When an application is launched the required code and data pages are unlikely to be read from contiguous locations on the storage device. More often than not part of the file is read, then other parts in the same file, parts of other required files and maybe other parts of the original binary. In terms of application performance and startup time this is undesirable because the jumping between distant locations on storage slows application startup time considerably. The cost of retrieving random IO compared to sequential IO can be significant.
Well, take a look at notepad:
There are parts of 30 binaries in the notepad address space. 30 files we needed to find on the disk!
Consider the (worst case) scenario where none, or very few of the binaries already reside in memory and none of them sit contiguously on disk.

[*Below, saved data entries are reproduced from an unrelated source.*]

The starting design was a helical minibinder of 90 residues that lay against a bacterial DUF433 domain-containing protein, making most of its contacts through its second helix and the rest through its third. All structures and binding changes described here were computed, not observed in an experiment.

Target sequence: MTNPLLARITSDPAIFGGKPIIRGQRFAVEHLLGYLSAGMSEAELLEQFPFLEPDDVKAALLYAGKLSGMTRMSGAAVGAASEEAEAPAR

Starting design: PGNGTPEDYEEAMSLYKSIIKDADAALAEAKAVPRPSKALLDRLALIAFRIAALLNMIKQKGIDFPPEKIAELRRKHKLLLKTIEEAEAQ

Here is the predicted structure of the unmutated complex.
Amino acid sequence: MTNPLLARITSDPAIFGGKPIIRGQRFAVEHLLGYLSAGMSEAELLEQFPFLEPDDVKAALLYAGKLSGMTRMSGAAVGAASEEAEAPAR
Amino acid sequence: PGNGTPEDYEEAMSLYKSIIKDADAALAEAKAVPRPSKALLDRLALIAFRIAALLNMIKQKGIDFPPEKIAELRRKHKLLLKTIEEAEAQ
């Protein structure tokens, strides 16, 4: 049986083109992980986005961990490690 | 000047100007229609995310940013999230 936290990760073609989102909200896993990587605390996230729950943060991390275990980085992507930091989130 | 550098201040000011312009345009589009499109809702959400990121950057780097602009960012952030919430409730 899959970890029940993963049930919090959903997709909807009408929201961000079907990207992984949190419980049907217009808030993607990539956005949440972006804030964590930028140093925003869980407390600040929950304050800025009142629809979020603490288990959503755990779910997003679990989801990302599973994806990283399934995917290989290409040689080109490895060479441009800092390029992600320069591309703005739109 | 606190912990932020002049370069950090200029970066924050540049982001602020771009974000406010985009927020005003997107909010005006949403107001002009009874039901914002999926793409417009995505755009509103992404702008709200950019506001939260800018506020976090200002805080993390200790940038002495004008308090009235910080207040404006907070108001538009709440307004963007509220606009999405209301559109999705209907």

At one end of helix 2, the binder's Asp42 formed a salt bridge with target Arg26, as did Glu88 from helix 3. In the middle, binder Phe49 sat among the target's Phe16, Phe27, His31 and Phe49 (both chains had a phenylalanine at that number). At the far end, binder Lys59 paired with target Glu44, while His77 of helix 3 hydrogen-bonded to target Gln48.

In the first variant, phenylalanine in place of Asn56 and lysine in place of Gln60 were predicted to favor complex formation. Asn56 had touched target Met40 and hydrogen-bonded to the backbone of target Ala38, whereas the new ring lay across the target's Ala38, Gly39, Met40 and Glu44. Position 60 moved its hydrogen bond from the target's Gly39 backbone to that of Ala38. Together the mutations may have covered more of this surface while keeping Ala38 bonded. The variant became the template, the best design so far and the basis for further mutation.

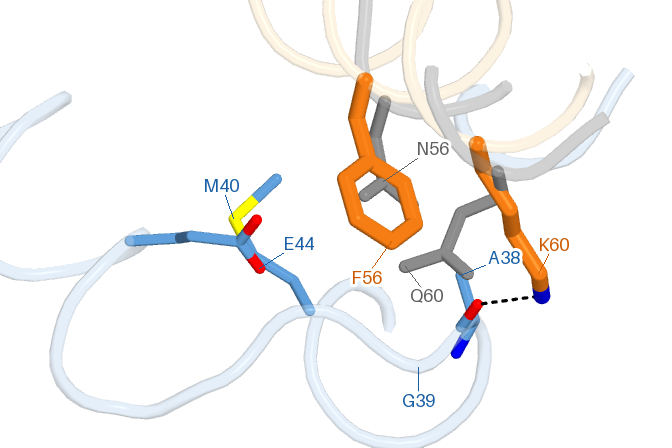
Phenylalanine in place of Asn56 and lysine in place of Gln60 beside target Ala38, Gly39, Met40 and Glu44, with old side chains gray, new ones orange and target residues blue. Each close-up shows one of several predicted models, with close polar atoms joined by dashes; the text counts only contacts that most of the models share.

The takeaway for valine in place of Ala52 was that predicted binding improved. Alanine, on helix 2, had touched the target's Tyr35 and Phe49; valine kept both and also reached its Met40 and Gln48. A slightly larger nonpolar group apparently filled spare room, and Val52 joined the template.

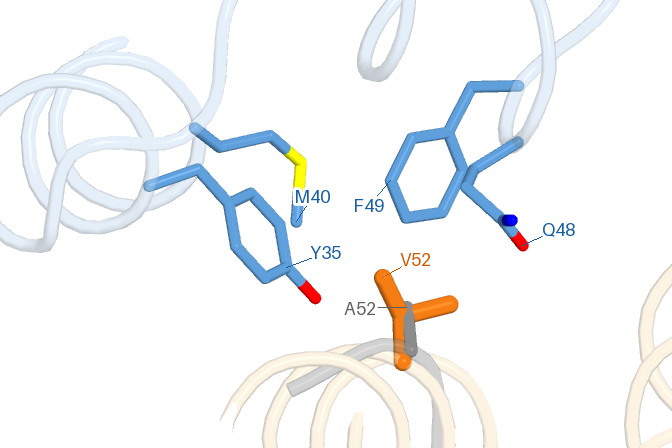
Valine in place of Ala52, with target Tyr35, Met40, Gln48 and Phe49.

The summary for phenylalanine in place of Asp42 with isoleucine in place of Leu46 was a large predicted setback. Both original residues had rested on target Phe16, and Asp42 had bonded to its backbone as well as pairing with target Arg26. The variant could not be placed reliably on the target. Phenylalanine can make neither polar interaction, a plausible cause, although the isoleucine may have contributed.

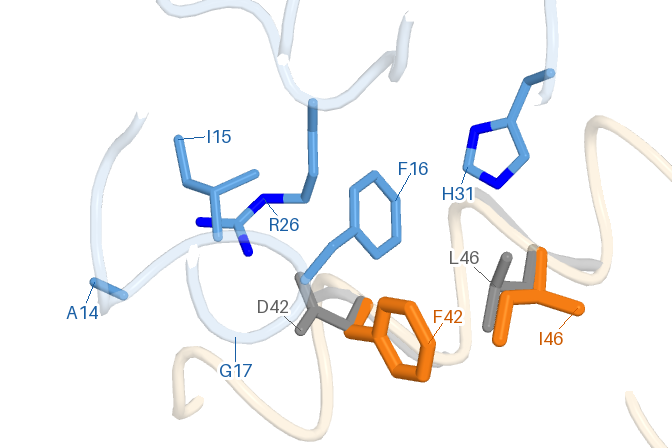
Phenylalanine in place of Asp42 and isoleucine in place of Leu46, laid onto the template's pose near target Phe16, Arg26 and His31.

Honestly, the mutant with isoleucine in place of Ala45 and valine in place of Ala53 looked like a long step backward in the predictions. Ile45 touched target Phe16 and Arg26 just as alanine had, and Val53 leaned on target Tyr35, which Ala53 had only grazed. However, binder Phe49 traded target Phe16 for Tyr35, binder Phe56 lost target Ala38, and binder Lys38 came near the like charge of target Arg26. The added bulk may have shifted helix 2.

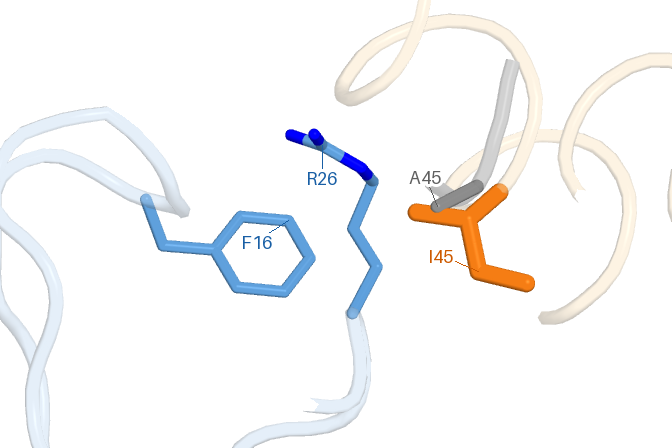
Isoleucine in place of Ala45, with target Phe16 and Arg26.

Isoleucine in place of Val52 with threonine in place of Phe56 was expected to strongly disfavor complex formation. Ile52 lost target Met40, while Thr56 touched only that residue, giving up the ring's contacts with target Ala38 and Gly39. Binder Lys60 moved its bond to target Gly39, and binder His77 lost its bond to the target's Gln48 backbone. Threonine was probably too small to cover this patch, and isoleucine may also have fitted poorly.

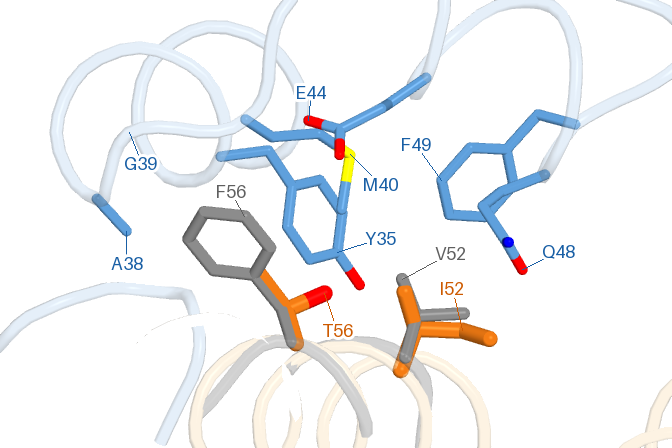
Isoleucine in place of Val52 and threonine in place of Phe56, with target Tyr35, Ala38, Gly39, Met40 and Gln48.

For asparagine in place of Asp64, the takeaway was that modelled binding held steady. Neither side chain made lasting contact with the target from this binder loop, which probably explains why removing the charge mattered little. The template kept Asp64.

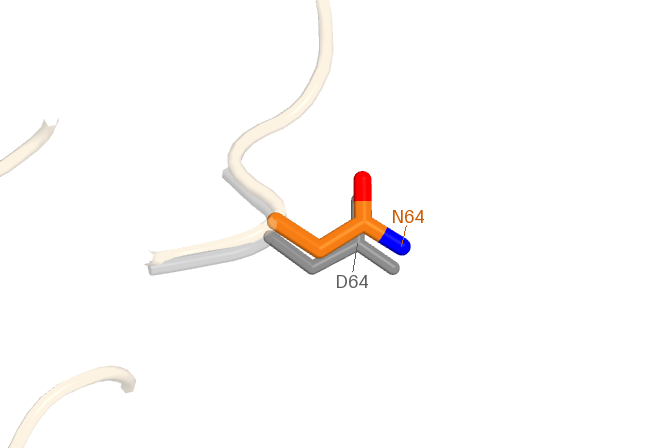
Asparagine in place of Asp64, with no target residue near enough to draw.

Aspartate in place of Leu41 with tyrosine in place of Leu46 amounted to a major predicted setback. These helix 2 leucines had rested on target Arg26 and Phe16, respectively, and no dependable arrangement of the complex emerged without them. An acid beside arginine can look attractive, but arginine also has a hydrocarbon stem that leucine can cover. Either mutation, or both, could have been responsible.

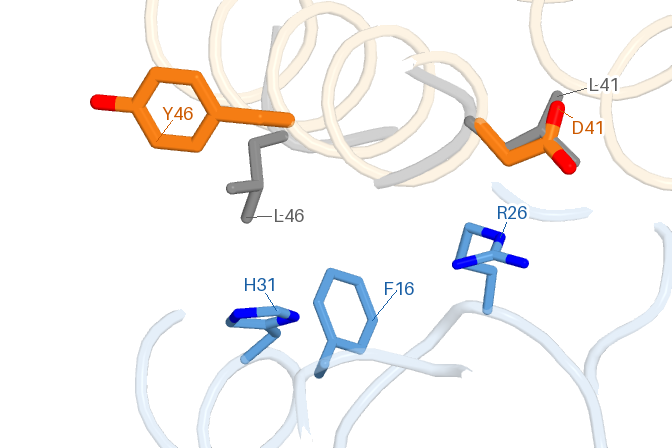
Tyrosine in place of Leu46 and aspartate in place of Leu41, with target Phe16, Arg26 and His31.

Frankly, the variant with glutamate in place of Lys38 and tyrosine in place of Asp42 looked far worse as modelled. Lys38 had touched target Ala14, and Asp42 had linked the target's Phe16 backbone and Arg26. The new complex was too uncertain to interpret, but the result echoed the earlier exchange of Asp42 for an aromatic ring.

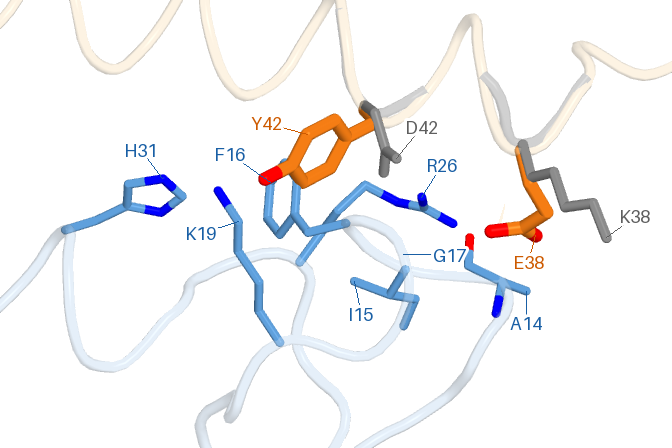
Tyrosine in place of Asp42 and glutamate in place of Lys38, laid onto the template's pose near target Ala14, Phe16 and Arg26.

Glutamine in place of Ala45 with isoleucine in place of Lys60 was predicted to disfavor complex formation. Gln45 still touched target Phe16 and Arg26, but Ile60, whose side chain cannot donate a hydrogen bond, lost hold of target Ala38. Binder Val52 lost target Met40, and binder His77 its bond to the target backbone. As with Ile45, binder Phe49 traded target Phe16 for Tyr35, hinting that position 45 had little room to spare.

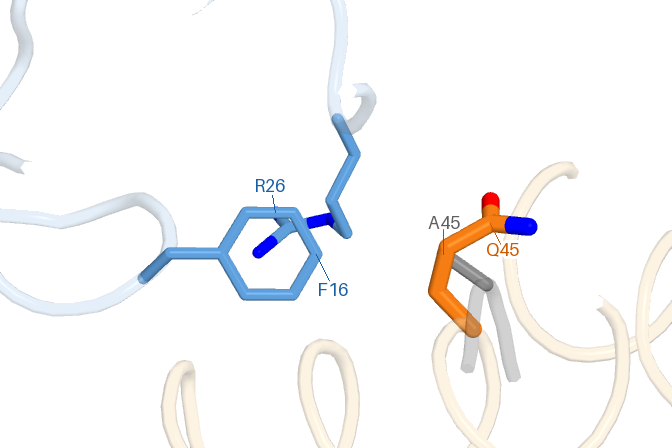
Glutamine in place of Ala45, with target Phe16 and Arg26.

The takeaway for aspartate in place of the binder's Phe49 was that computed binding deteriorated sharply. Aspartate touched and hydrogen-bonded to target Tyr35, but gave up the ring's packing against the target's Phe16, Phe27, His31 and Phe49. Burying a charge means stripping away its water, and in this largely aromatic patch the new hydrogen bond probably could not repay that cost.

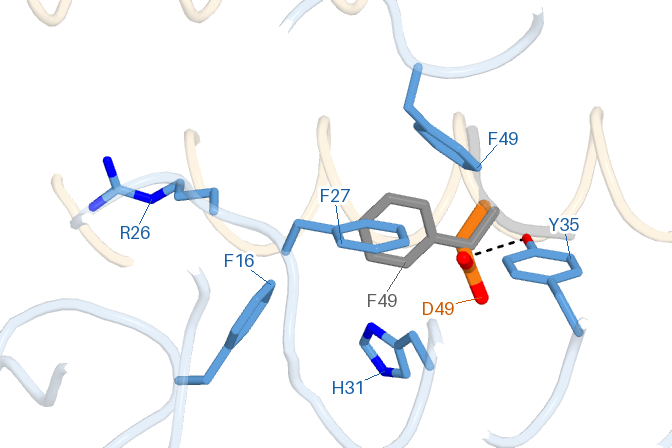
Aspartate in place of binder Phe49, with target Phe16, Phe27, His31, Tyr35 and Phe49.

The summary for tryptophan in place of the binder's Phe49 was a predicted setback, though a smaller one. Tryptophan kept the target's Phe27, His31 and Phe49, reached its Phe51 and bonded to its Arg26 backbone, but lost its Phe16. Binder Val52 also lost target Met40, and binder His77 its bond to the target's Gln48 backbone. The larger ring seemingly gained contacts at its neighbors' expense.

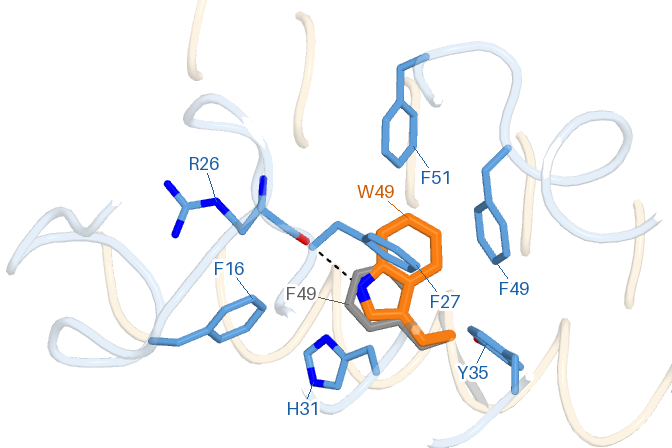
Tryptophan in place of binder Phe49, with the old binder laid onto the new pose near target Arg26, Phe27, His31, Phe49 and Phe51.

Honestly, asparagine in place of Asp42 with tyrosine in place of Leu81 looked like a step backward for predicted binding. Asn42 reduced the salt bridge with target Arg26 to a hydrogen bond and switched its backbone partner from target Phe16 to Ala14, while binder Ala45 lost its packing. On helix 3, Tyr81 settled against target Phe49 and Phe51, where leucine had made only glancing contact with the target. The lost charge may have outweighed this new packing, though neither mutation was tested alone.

Lets say the disk has 10ms of seek latency...
30 x 10ms = 300ms of seek latency just to find the pages required to start the application because we are jumping all over the disk looking for the pieces required by the process.
Of course, the example is oversimplified - there may be pages already resident in memory which can soft faulted into the process address space; not all the process binaries in the diagram are needed for launch, and there are other optimizations at play. (Also, even with prefetch, the IO is not necessarily contiguous in terms of physical location, however, the IO is issued sequentially).
But the example gives you an idea of the problem application prefetch is intended to solve. Also keep in mind that notepad is a simple application... take a look at outlook.exe or internet explorer to see a real list of binaries in a process address space.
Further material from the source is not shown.